Saturday, 27 August 2011

Listening Ears to Radio Waves


Denge Sound Mirrors - photo by Paul Russon, reproduced under Creative Commons Attribution Share-alike license 2.0

These ‘listening ears’ or ‘sound mirrors’ were built in the 1920s and 1930s They were experimental as can be seen by the the different shapes of each of the three reflectors: one is a long, curved wall about 5 m (16.4 feet) high by 70 m (230 feet) long, while the other two are dish-shaped constructions approximately 4–5 metres across. Microphones placed at the focal point of the reflectors enabled a listener to detect the sound of aircraft far out at sea.
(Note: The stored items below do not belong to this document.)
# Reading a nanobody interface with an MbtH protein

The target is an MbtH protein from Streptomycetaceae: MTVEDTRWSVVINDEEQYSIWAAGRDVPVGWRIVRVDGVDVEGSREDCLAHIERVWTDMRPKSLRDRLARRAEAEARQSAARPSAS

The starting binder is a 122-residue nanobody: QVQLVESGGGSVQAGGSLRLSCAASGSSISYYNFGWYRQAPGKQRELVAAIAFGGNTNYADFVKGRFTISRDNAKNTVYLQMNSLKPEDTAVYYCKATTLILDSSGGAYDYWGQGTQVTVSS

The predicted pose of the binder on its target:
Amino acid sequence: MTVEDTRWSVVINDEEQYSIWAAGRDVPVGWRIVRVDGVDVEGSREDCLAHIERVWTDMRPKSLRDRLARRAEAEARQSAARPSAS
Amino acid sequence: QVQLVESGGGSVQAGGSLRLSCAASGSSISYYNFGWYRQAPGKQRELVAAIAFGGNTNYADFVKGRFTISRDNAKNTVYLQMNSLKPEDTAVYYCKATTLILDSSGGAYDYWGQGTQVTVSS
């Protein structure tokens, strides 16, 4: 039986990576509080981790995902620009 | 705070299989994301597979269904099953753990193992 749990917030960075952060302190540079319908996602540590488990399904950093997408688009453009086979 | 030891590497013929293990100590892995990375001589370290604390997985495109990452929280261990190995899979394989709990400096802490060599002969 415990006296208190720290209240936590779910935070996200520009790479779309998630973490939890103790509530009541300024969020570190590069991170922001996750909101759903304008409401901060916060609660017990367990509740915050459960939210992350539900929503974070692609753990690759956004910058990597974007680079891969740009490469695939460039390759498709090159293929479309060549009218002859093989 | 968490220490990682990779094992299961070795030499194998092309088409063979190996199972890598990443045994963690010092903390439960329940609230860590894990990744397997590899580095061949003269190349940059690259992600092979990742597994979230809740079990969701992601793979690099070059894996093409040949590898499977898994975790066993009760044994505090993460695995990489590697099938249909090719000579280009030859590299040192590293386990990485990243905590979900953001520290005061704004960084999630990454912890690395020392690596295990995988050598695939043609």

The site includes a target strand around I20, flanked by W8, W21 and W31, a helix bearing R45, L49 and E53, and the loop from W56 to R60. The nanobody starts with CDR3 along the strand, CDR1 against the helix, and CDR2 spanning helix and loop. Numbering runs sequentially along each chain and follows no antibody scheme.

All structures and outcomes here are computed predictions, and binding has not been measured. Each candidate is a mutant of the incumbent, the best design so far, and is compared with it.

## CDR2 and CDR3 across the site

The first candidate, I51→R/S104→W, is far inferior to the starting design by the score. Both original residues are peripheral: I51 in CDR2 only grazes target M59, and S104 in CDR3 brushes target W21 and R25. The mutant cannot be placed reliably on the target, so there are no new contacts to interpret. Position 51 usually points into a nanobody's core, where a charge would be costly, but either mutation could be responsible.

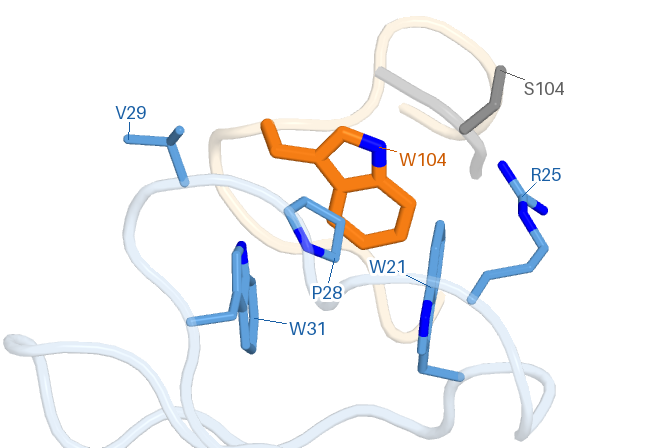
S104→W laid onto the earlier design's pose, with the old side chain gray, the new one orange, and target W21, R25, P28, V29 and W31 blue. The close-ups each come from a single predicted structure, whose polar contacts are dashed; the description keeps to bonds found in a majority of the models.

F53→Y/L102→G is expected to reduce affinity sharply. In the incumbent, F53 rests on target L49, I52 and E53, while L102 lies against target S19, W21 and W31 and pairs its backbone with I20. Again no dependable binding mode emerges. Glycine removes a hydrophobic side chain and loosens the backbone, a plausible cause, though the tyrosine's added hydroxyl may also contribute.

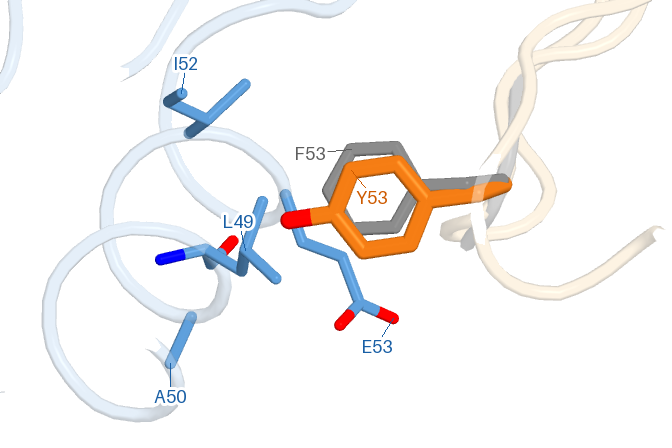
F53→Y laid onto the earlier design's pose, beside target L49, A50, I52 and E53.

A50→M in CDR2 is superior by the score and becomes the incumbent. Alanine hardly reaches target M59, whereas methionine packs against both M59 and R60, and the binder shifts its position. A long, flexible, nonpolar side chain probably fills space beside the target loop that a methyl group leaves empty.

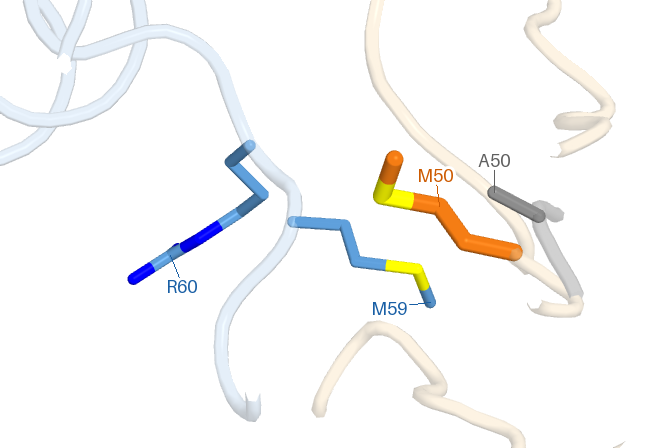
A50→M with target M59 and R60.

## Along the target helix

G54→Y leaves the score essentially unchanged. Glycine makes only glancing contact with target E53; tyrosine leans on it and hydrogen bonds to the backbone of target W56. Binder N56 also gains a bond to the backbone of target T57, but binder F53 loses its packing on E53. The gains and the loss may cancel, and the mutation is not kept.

Unfortunately, you can no longer visit the site except as part of a guided tour and we were unable to arrange one when we passed through in 2010 while visiting Dungeness.

Radar (Radio Detection and Ranging) was developed for military purposes during the second world war – don’t worry, you are not getting a dissertation on the subject, you can Google as well as I can!  We visited The Royal Airforce Air Defence Radar Museum.  I’ve typed in its full name as there are several Radar Museums in the area.


It is difficult to believe that The Battle of Britain was controlled in rooms like this with young women pushing little markers across a plan.  The site was operational till 1993 – with many upgrades and the Cold War Operations Room looks like a smaller version of NASA or Dr Strangelove.


One of the great names in early radar development was Marconi and I grew up near this tower at the research station just outside Chelmsford.  It is a ‘Chain Home’ tower, that being the code name for the ring of coastal early warning systems built along the east and south coasts.  It is the only fully intact system left and celebrated 70 years from the Battle of Britain in 2010.

Last but not least, Alan saw a demonstration of this website and it is his latest toy.  I have been known to visit the site myself – purely in the interests of research of course.


  1. That's really interesting - surprising those things really worked.

  2. Some of the science museums have 'whisper dishes' on the same principle - there's one at the Exploratorium in San Francisco, I believe.